Definitions Flashcards
(90 cards)
Kinetics
concerning the analysis of the forces acting on the body. (BASES)
“The study of the action of forces” Hall, 2012
“The branch of dynamics concerned with the forces that cause or tend to cause motion.” McGinnis, 2013
Kinematics:
concerning the analysis of the movements of the body. (BASES)
“The study of the description of motion including consideration of space and time.” (Hall, 2012)
“The branch of dynamics concerned with the description of motion.” (McGinnis, 2013)
A force is a push or a pull. A force accelerates or deforms (not in rigid-body mechanics) an object. Forces come in pairs: action and reaction. A force is something that can cause an object to accelerate (start, stop, speed up, slow down, or change direction). A force is known as a vector quantity (size and direction).
Characteristics: point of application, direction and its sense. (McGinnis, 2013)
Internal forces
forces that act within the object or system whose motion is being investigated. Internal forces are important if concerned with the nature and causes of injury, but they cannot produce any changes in the motion of the body’s centre of mass. Muscles can only produce internal forces, even though muscle forces can produce motion on the body’s limbs, but these motions will not change the motion of the body’s centre of mass unless external forces are acting on the system. (McGinnis, 2013)
External forces:
forces that act on an object as a result of its interaction with the environment surrounding it:
Non-contact forces (gravity).
Contact forces (air resistance, water resistance, ground…):
• Perpendicular component (normal reaction force): acting perpendicularly to the surface of contact
• Parallel component (friction): acting parallel to the surface of contact and opposes motion or sliding between the surfaces. (McGinnis, Chpt 1, 2013)
FRICTION
Friction arises when molecules of the surface are in contact and are interacting:
Friction force is proportional to the normal contact force and acts perpendicular to it e.g. pushing a book then adding another book on top.

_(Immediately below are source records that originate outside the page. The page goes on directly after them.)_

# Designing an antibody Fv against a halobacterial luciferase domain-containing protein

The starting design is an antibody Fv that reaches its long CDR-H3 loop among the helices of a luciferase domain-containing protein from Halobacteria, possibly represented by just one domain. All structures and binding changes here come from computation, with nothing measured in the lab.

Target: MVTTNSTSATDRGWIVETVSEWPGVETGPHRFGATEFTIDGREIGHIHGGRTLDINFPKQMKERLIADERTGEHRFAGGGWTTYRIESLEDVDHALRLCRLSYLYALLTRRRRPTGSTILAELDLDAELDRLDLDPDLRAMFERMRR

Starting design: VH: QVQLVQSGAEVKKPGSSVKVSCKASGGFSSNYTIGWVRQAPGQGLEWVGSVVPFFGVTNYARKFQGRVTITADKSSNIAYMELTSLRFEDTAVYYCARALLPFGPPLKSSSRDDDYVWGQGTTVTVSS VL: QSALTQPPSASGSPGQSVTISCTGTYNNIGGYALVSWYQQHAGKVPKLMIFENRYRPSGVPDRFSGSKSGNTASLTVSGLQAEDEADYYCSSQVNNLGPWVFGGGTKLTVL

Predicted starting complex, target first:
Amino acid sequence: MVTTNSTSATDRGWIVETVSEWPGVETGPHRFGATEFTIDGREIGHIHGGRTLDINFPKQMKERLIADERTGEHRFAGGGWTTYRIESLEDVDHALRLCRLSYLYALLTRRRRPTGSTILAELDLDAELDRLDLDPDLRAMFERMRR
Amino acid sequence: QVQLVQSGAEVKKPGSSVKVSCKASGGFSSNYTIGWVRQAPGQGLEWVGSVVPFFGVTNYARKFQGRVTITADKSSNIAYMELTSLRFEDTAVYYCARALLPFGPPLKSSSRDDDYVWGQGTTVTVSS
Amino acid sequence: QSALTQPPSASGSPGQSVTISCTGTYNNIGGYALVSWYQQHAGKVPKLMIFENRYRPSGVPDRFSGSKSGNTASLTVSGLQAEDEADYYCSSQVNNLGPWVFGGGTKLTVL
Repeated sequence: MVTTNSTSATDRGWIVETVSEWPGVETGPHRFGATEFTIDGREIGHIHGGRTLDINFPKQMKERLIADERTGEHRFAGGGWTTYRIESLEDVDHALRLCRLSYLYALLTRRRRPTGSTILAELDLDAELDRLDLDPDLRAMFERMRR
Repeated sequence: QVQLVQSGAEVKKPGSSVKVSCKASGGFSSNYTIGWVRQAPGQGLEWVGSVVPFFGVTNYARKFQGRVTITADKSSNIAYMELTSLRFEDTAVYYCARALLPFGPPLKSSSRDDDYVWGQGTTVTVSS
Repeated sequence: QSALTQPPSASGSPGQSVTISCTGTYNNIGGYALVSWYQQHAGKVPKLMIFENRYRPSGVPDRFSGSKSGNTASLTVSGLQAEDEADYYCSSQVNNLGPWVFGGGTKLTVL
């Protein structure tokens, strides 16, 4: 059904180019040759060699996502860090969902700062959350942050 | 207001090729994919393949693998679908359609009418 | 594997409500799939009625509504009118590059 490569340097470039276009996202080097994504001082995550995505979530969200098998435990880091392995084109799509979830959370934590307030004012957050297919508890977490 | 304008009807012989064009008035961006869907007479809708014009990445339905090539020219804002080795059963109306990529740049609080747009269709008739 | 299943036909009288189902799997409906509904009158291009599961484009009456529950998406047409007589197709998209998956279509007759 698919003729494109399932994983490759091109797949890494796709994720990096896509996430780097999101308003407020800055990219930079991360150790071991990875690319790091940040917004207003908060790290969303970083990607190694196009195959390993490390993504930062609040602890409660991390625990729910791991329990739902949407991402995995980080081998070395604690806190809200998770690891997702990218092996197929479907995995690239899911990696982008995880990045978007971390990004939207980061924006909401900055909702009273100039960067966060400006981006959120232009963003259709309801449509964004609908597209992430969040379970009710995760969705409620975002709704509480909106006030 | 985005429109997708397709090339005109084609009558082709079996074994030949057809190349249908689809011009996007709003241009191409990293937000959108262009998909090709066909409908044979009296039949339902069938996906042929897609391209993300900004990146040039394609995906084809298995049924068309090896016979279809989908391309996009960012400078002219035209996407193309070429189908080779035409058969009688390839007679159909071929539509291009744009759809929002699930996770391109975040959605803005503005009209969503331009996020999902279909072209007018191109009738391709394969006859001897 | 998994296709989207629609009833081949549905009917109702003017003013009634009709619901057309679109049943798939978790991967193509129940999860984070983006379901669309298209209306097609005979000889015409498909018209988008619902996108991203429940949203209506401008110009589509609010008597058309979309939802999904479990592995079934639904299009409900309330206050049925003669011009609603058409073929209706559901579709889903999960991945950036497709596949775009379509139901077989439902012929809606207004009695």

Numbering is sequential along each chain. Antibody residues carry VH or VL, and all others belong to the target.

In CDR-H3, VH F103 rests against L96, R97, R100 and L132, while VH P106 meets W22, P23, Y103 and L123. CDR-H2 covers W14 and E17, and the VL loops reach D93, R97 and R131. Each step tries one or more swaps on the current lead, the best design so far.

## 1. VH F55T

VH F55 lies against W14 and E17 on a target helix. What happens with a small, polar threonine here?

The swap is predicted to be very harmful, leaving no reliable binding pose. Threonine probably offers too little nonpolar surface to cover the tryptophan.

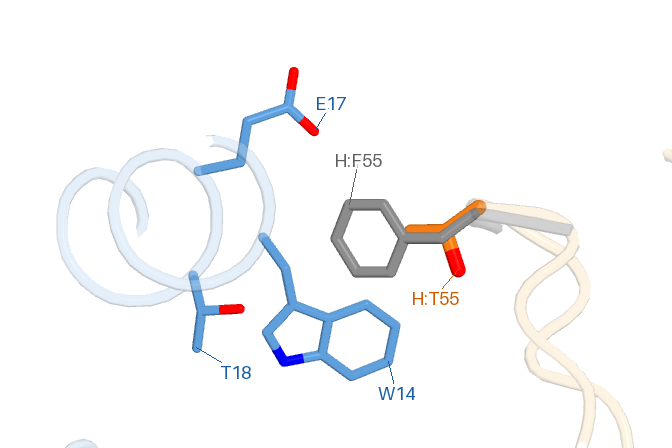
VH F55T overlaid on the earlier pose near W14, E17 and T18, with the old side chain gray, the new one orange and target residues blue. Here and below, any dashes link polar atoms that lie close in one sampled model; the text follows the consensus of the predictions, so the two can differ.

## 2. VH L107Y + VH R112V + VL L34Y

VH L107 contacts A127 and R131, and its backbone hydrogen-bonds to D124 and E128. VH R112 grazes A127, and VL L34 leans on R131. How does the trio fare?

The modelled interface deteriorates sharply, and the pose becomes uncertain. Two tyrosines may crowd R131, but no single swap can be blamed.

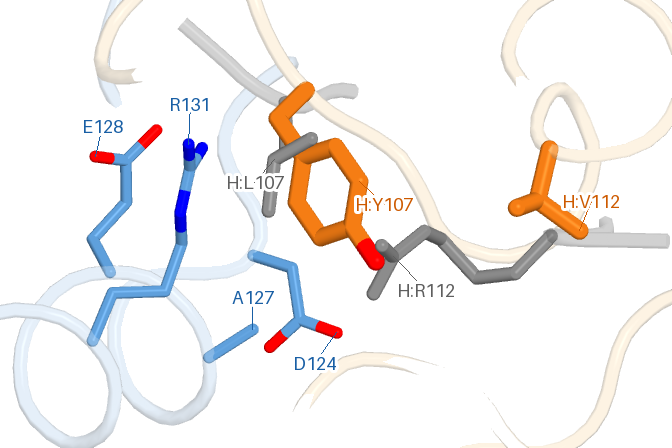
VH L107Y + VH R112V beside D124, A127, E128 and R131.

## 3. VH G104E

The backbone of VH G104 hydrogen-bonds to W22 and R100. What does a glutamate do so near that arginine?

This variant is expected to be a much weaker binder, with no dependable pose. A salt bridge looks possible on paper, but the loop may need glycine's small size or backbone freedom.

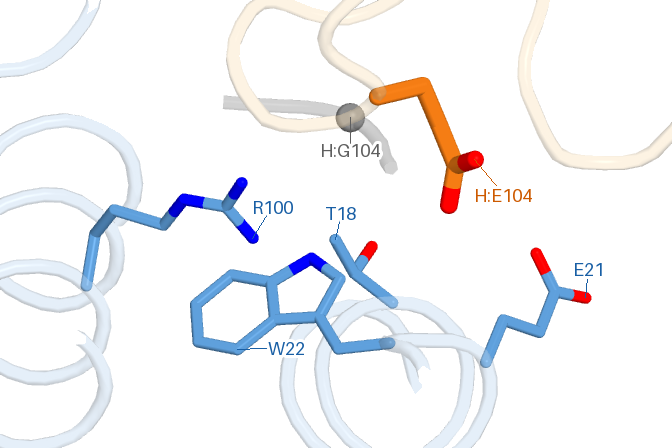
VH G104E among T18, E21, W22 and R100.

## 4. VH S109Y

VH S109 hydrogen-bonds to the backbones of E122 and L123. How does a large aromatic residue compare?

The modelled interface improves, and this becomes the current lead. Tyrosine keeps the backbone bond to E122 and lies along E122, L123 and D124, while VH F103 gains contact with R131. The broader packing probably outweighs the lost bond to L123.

Adding weight (not mass!) would increase the normal contact force acting between the 2 surfaces but it would also increase the interactions of the molecules of the contacting surfaces, because they would be pushed together harder.
Friction is not affected by the size of the surface area e.g. if you stand the book on the table. The increase in the surface area increases the number of molecular interactions, but the decrease in pressure (force divided by area) decreases the magnitude of these interactions. Thus the net effect of increasing surface area is zero, and friction is unchanged.
The nature of the materials in contact affect the friction force between them e.g. placing a shoe compared to a book. The weight and mass of the objects are the same but the surface area changed. However that doesn’t affect the friction. So it is the difference in the type of material (soft and rough).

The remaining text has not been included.